Description of the task:
Include in the output exactly the lines from the opening of the data through the line containing "This is the", and nothing more.

──────

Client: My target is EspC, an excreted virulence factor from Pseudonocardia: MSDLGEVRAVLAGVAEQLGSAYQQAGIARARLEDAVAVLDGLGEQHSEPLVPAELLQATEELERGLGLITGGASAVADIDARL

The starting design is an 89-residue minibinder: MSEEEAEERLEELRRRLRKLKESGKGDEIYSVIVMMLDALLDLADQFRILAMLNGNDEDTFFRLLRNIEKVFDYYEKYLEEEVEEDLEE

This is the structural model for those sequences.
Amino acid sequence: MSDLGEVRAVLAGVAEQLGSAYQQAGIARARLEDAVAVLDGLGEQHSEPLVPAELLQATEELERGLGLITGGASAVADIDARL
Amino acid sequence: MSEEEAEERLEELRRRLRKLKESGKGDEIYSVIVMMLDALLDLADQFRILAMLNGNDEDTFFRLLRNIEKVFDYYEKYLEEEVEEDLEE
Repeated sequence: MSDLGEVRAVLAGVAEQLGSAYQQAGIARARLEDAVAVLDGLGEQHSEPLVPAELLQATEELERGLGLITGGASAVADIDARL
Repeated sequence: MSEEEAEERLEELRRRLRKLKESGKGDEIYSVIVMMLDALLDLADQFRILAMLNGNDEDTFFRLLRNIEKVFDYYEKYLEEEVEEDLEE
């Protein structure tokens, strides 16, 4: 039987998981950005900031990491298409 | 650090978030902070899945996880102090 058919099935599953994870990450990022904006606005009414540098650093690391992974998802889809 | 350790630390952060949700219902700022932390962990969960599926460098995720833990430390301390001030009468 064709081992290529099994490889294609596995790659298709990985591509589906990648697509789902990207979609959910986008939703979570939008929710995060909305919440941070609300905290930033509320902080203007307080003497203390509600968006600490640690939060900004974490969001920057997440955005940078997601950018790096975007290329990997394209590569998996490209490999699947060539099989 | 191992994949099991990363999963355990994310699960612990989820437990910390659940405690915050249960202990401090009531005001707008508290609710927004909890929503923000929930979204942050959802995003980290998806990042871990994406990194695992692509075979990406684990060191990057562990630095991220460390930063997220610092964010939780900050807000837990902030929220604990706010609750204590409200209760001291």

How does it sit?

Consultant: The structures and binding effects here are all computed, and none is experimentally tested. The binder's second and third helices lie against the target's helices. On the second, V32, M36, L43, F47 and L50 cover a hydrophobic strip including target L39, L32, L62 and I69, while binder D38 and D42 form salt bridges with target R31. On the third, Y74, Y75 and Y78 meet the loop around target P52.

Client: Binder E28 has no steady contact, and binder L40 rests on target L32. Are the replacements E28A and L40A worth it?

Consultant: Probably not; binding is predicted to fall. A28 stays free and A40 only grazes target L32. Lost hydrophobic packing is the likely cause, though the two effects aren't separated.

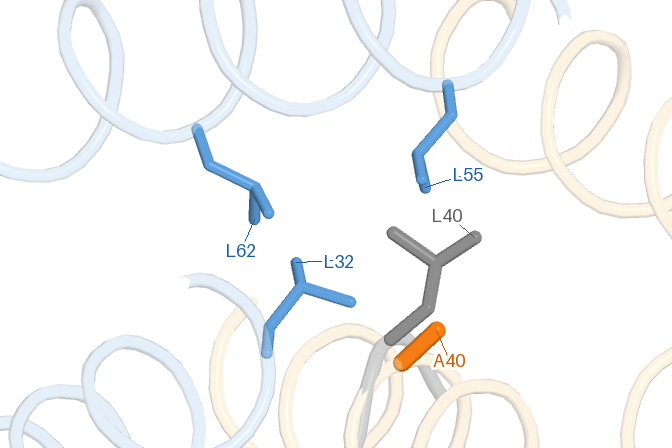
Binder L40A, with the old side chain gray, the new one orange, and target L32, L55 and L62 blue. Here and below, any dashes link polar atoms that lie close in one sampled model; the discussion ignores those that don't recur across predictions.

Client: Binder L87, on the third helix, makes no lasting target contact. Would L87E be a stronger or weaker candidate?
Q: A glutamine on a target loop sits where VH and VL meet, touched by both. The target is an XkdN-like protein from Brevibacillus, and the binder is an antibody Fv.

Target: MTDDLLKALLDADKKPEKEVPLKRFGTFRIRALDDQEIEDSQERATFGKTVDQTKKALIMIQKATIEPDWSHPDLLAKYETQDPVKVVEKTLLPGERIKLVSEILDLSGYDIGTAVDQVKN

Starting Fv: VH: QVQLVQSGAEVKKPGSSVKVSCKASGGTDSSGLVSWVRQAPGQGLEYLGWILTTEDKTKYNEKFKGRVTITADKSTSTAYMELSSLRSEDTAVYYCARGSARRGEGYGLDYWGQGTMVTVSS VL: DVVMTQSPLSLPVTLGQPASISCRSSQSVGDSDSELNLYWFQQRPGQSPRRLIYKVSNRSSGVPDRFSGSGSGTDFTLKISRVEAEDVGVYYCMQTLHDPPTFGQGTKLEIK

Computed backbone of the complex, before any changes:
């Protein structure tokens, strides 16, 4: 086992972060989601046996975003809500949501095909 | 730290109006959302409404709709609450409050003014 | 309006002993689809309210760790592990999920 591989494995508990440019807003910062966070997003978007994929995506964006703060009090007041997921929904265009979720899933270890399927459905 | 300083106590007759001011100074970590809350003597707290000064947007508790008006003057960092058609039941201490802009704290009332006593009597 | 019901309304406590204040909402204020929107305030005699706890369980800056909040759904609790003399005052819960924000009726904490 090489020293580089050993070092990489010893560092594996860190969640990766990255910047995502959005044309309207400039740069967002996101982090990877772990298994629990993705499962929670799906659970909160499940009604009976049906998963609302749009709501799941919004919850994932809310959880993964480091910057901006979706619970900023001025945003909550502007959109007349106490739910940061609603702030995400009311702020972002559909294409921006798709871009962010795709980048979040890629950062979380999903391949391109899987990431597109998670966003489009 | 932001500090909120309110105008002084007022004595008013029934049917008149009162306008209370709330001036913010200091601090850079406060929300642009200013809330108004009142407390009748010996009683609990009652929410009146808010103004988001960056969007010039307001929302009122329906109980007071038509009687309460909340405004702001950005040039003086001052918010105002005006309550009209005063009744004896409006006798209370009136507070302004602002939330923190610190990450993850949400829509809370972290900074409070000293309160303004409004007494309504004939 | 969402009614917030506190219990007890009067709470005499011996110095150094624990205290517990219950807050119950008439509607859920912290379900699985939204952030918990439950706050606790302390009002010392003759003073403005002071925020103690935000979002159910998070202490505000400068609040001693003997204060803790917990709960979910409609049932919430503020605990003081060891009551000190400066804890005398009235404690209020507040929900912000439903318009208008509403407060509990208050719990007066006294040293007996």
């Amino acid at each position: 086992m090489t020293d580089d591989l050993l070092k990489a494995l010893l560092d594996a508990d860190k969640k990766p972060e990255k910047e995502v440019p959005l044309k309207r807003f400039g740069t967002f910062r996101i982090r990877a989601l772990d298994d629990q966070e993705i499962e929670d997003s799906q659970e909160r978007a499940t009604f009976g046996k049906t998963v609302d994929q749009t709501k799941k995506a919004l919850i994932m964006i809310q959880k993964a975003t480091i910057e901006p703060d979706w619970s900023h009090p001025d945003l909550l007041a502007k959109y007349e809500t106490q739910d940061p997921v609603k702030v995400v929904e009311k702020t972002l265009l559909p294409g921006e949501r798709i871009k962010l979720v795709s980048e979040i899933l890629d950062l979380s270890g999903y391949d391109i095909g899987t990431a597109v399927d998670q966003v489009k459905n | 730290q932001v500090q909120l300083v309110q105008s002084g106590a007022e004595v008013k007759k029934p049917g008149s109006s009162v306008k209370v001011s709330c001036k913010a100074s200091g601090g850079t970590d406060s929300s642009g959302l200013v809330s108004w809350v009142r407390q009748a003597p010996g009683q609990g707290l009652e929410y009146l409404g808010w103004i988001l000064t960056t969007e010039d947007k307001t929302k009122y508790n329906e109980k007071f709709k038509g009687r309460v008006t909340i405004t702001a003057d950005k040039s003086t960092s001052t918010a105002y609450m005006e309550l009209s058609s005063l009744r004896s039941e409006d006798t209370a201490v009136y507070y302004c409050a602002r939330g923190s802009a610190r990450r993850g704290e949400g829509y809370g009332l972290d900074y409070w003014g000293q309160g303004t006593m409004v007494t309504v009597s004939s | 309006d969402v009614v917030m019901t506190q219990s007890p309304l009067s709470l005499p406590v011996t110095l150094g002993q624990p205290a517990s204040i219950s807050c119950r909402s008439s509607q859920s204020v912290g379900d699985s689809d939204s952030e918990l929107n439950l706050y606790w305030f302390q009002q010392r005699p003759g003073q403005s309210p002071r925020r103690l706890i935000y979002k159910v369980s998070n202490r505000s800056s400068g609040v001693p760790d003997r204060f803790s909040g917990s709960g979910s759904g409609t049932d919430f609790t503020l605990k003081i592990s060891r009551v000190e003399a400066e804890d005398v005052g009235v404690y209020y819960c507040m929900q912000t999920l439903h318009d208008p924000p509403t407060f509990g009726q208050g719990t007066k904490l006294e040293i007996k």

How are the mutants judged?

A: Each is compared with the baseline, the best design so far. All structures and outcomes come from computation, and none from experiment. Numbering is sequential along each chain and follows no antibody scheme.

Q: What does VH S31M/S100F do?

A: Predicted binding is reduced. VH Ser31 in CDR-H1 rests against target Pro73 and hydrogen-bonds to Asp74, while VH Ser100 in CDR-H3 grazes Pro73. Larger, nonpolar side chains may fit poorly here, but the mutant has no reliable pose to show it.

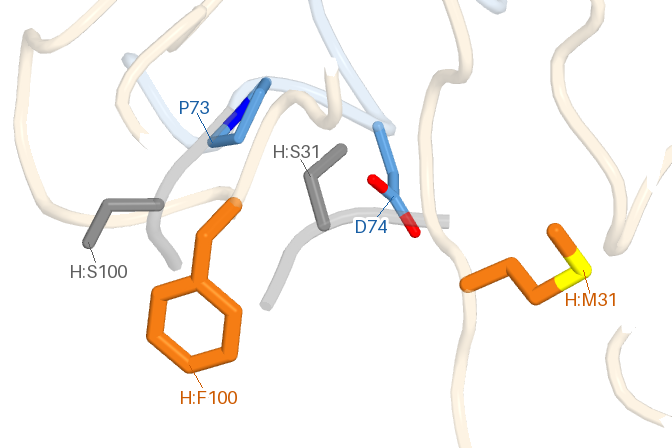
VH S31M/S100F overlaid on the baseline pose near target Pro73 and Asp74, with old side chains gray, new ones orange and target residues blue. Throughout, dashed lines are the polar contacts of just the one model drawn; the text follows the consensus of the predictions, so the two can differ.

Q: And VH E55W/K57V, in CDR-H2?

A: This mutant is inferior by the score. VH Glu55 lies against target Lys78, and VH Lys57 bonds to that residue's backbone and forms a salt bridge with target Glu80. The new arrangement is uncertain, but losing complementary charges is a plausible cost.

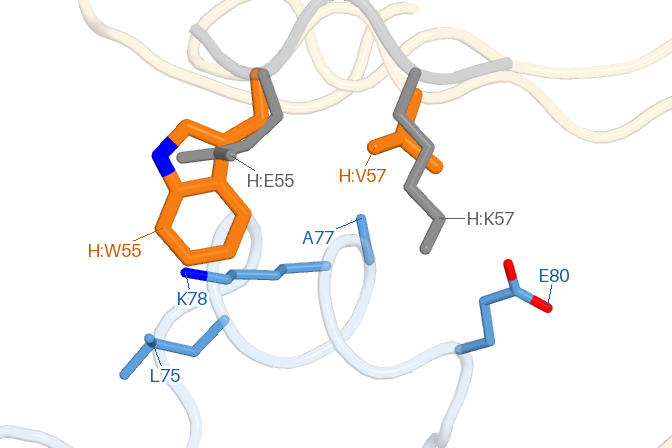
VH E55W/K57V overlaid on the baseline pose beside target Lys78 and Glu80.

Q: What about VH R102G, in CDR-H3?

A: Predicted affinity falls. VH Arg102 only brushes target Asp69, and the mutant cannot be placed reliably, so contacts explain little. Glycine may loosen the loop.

──────

Response below:
Client: My target is EspC, an excreted virulence factor from Pseudonocardia: MSDLGEVRAVLAGVAEQLGSAYQQAGIARARLEDAVAVLDGLGEQHSEPLVPAELLQATEELERGLGLITGGASAVADIDARL

The starting design is an 89-residue minibinder: MSEEEAEERLEELRRRLRKLKESGKGDEIYSVIVMMLDALLDLADQFRILAMLNGNDEDTFFRLLRNIEKVFDYYEKYLEEEVEEDLEE

This is the structural model for those sequences.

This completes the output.